A black hole is a volume of space where gravity is so strong that nothing, not even light, can escape from it. Karl Schwarzschild solved Einstein’s equations for the case of a black hole, which he envisioned as a spherical volume of warped space surrounding a concentrated mass and completely invisible to the outside world. Anyway, it is supposed that if the Sun were somehow collapsed to form a black hole, the orbital motion of the planets would be unaffected.
How are they formed?
The most common black holes are probably formed by the collapse of massive stars. Larger black holes are thought to be formed by the sudden collapse or gradual accretion of the mass of millions or billions of stars. Most galaxies, including our own Milky Way, probably contain such supermassive black holes at their centers.

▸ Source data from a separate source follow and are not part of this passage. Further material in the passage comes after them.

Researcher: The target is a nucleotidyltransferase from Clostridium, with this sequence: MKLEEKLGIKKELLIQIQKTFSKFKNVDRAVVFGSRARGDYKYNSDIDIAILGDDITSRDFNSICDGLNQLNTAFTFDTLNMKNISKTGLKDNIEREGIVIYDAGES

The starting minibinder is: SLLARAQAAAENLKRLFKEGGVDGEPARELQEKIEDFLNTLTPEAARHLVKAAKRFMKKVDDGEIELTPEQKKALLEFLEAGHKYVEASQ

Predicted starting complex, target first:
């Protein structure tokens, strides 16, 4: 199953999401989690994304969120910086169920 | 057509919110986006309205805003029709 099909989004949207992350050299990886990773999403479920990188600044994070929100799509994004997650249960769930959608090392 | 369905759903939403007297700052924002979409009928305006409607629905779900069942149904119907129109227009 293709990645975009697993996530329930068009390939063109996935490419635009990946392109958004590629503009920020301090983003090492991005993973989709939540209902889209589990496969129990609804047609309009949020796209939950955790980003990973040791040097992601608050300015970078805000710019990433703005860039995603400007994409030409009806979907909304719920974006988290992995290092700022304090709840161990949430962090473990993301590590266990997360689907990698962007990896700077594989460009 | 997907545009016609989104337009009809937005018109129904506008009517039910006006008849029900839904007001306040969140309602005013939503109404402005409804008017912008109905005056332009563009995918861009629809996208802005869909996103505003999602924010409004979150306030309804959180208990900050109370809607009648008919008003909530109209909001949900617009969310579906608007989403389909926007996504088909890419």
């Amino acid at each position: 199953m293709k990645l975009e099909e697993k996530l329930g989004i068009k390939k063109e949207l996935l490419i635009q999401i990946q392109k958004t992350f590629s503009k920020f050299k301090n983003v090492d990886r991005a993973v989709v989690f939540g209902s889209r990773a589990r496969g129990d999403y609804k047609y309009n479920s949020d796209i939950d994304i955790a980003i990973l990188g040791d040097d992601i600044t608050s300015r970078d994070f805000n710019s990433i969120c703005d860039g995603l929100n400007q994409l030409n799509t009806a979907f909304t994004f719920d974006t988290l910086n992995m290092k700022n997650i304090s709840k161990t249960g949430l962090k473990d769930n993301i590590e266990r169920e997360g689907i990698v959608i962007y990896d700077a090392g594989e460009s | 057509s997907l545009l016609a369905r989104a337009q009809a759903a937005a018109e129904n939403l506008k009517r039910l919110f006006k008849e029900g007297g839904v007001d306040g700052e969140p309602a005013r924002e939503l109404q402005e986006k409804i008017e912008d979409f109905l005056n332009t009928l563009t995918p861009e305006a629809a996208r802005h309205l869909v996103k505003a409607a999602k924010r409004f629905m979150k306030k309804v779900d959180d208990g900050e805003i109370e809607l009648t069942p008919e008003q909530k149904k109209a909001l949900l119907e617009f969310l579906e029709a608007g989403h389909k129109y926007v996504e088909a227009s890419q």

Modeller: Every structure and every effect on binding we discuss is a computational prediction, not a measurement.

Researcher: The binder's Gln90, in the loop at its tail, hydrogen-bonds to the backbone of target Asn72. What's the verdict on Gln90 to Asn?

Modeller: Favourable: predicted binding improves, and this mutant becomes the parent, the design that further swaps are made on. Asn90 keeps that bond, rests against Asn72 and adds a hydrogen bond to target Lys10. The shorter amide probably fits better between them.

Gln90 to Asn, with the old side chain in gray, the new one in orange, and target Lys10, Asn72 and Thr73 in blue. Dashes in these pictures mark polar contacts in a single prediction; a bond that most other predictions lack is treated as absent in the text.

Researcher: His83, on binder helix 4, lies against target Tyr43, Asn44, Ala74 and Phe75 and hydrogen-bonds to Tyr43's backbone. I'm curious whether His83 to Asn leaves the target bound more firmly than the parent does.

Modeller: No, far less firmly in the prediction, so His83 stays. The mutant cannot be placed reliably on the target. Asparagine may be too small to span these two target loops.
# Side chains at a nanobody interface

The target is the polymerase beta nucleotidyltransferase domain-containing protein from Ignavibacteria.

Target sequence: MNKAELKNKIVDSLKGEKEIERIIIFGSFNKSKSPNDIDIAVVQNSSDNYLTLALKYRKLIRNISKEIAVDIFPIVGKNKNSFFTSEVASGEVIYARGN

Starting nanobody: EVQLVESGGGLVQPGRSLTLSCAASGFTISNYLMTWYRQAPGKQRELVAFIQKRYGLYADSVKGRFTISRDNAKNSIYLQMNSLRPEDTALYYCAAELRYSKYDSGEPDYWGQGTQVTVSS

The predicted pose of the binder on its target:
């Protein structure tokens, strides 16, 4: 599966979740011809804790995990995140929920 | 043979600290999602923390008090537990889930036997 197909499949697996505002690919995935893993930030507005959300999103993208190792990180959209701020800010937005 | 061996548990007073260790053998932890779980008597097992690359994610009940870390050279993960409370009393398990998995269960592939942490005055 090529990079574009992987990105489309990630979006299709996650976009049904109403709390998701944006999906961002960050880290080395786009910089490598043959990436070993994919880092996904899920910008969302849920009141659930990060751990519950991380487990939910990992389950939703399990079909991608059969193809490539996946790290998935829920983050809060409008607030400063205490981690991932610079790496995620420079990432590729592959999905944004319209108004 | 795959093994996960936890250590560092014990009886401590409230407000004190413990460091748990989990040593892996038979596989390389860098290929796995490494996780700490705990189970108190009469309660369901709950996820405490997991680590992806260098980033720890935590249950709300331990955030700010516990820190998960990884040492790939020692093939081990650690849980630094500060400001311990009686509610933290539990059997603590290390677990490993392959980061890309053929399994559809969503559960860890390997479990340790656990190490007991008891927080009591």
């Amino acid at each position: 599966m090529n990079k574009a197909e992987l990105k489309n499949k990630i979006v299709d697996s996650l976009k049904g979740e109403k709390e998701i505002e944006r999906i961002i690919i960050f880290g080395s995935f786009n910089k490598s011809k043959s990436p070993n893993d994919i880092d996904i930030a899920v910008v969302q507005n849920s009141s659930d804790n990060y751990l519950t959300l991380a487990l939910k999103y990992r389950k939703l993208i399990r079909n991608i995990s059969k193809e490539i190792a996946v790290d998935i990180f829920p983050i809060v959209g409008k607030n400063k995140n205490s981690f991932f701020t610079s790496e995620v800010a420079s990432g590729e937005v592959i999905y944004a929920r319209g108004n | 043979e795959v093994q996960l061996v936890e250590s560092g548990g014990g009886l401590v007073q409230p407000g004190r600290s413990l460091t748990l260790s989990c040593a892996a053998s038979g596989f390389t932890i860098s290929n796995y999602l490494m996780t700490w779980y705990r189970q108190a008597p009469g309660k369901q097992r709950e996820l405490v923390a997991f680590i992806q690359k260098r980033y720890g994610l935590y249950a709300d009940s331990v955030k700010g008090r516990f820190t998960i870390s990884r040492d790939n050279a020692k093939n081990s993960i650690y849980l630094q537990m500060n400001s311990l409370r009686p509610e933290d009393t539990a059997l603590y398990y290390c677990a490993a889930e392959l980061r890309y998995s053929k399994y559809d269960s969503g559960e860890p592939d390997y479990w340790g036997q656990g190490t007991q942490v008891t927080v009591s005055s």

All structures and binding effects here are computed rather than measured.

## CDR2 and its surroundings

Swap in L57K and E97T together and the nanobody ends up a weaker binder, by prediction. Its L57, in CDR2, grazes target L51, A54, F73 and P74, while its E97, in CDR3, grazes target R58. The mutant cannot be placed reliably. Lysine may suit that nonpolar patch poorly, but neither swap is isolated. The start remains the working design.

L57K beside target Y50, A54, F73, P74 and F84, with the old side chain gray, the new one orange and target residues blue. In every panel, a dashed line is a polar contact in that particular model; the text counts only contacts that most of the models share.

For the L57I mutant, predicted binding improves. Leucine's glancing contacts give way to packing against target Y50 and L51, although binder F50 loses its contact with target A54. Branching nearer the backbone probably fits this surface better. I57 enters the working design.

While black holes strongly influence the space immediately around them, the notion that they behave like cosmic vacuum cleaners, sweeping up everything in the neighborhood, is a popular fallacy.
What are the Types of Black Holes?
There are three types: stellar black holes, supermassive black holes and intermediate black holes.
- Stellar black holes
- Super massive black holes
- Intermediate black holes
1. Stellar black holes — small but deadly
When a star burns through the last of its fuel, it may collapse, or fall into itself. For smaller stars, up to about three times the sun's mass, the new core will be a neutron star or a white dwarf. But when a larger star collapses, it continues to compress and creates a stellar black hole.
2. Supermassive black holes — the birth of giants
Small black holes populate the universe, but their cousins, supermassive black holes, dominate. Supermassive black holes are millions or even billions of times as massive as the sun, but have a radius similar to that of Earth's closest star. Such black holes are thought to lie at the center of pretty much every galaxy, including the Milky Way.
3. Intermediate black holes – stuck in the middle
Scientists once thought black holes came in only small and large sizes, but recent research has revealed the possibility for the existence of mid-size, or intermediate, black holes (IMBHs). Such bodies could form when stars in a cluster collide in a chain reaction.